In late fall 1961 Dr. Chitose would make his first of several trips outside of Japan. Tom Morita, James Miyaji, and Wilfred Ho were part of the group to sponsor this 4-5 month visit to Hawaii but disagreements among them caused the trip to be cut short by April 1962. Later that same year Chitose would visit Canada for the first time, visiting his student Tsuruoka's Hombu Dojo. While there Dometrich would come up from Kentucky to visit his sensei for the first time in nearly eight years. In 1967 for the Canadian Centennial it was decided that the government would sponsor the Canadian Karate Championship. Tsuruoka (then president of Karate Canada) invited Dr. Chitose, along with Dometrich, Mamoru Yamamoto (All-Japan Karate Champion 1958-1960 and later founder of Yoshukai Karate) and some of his students including Mike Foster, to Canada, where they conducted demonstrations, a clinic, and presided over the Karate tournament. The event was held at the Japanese Canadian Cultural Centre's Nisei Karate Club. After this Chitose and Yamamoto toured the US and Canada meeting and training many Chito-ryu students.
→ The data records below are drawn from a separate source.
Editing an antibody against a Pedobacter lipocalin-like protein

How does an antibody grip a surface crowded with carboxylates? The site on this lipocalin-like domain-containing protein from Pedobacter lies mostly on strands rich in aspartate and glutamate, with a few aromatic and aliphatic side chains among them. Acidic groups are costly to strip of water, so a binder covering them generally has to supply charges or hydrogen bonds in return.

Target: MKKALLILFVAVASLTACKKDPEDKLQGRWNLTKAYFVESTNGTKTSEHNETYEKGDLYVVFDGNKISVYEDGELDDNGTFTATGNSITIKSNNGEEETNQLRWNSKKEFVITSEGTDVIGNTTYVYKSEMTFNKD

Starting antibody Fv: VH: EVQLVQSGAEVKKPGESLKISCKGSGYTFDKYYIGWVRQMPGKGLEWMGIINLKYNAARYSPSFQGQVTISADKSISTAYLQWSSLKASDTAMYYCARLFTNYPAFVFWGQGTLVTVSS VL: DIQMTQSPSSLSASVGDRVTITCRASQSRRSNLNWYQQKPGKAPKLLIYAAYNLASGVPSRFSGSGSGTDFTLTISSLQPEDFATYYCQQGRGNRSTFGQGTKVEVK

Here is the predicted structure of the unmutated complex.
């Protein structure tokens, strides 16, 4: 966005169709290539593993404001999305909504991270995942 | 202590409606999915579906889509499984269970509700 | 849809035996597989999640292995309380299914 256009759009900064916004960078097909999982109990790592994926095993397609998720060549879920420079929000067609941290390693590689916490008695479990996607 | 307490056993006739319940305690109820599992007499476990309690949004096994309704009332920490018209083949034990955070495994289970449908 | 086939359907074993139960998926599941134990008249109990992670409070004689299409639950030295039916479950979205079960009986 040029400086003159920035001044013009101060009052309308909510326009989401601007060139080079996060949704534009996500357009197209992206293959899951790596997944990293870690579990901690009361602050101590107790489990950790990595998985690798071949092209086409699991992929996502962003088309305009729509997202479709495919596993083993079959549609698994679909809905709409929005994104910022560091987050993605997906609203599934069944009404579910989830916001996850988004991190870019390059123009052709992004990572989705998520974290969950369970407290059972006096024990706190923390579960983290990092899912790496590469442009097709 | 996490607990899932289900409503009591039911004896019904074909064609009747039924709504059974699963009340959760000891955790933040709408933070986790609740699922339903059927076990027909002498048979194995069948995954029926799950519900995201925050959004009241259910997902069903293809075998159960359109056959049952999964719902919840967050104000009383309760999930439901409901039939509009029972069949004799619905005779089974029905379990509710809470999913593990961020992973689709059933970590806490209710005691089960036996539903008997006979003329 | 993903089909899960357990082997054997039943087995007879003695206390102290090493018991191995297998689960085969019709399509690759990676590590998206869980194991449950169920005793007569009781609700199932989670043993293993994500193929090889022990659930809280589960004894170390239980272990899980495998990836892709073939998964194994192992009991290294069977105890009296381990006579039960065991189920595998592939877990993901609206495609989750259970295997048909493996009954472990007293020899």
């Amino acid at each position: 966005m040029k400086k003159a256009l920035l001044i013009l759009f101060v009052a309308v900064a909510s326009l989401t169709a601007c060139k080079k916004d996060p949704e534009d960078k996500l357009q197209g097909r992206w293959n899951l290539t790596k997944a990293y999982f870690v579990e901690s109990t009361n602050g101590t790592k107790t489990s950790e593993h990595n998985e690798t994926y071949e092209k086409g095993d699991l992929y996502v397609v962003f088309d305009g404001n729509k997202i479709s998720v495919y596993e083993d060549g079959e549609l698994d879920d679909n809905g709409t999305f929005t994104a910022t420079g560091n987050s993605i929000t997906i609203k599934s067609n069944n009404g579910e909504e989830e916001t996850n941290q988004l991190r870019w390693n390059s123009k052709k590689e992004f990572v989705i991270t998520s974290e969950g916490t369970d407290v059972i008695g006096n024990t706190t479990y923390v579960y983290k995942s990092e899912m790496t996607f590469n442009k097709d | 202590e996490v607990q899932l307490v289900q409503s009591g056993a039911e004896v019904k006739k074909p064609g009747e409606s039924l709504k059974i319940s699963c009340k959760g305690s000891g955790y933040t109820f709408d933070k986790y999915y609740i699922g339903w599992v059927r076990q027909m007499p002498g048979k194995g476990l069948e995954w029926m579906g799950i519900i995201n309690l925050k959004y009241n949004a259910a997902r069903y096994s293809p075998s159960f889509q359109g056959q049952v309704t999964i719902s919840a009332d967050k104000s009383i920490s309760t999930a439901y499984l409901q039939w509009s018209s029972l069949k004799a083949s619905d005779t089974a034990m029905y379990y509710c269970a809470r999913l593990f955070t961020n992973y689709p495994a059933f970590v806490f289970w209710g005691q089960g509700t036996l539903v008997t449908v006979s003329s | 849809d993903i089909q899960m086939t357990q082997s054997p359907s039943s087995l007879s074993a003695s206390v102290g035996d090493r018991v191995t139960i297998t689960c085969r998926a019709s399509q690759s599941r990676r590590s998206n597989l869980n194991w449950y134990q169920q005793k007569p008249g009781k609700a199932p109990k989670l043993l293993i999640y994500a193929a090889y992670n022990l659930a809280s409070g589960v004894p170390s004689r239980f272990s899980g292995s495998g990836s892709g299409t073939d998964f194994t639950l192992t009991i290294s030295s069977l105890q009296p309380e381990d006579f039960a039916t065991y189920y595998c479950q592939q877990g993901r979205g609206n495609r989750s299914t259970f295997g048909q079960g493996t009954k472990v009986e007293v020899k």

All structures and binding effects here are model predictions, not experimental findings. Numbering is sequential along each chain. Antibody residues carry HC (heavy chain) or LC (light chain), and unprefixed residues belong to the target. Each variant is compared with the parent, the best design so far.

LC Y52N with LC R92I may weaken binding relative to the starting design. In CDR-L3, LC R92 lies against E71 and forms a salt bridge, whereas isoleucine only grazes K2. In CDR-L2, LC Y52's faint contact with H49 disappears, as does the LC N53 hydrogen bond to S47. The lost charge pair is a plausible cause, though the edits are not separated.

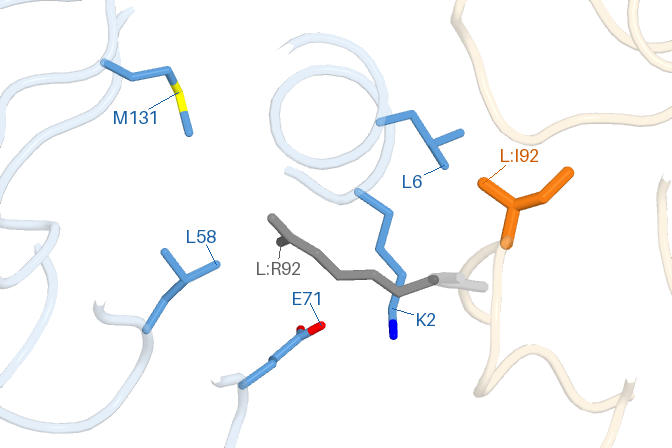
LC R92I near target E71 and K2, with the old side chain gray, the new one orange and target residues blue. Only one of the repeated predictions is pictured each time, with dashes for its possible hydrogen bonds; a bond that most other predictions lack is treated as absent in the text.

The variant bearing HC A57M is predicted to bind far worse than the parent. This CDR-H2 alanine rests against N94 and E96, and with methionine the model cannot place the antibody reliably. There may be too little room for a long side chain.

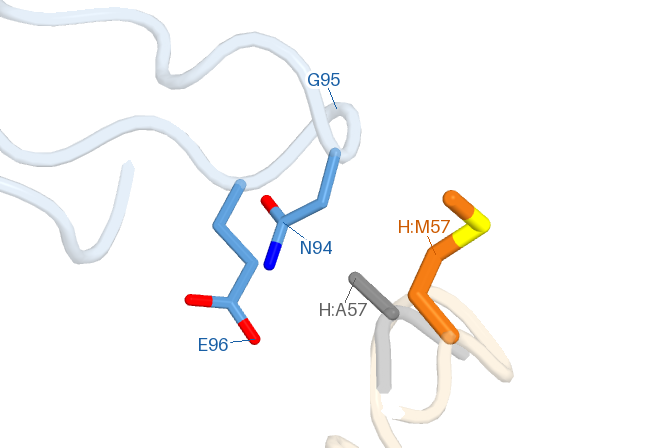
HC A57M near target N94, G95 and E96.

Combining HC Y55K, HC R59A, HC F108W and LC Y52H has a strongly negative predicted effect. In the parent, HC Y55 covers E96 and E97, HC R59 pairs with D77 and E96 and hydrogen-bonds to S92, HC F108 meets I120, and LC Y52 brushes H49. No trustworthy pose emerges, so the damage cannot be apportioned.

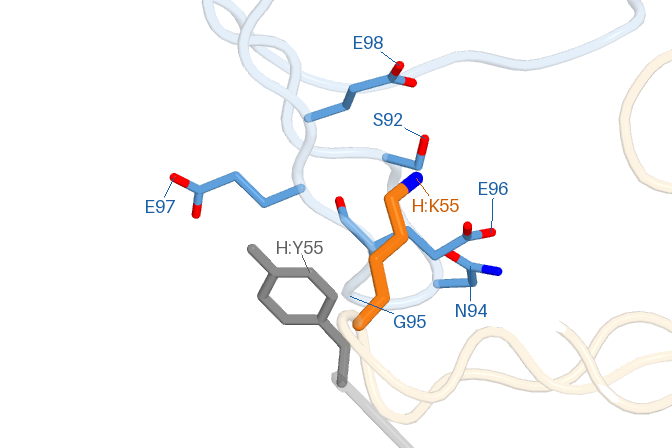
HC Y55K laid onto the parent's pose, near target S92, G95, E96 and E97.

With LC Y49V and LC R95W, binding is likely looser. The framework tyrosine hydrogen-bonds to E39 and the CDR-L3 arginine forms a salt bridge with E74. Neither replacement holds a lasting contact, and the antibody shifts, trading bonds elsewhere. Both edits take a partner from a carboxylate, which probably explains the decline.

=== Latter years and death ===
In 1975 Chitose would move his Sohobu dojo to its current location in Tsuboi, Chūō-ku, Kumamoto, Japan. He would continue to travel and dedicate himself to the training of Chito-Ryu practitioners around the world. By the early 1980s it was clear that his health was in decline, but he remained steadfast in his training and teaching, though he would need somewhat frequent rests. Dr. Tsuyoshi Chitose would pass away on the 6th June 1984 at the age of 86. He would leave behind his wife, seven children, and many grandchildren.

==Successor==
In August 1984 Chitose's son Yasuhiro Chitose would become the second generation Soke of Chito-Ryu Karate taking on his father's name. Though this was near universally accepted early on several senior instructors chose to break away from the International Chito-Ryu Karate Federation (ICKF) with examples including William Dometrich (United States Chitō-ryū Karate Federation), Shane Higashi (World Chito-Ryu Karate-Do Federation), and Brain Hayes (Australian Chitokai Karate Association); while others chose to create totally new styles of Karate with Chito-Ryu as a base such as Masami Tsuruoka (Tsuruoka Karate), Mamoru Yamamoto (Yoshukai Karate), and even Dr. Chitose son in law Ken Sakamoto (Ryusei Karate).

== Legacy ==
At its peak Chito-ryu had over 40,000 practitioners on four continents. Chitose is seen today as one of the old masters of Okinawan Karate and someone who helped spread karate around the globe.

==Writings==
- Kempo Karate-dō — Universal Art of Self-Defense (拳法空手道一般の護身術) by Tsuyoshi Chitose, ISBN 0-9687791-0-7.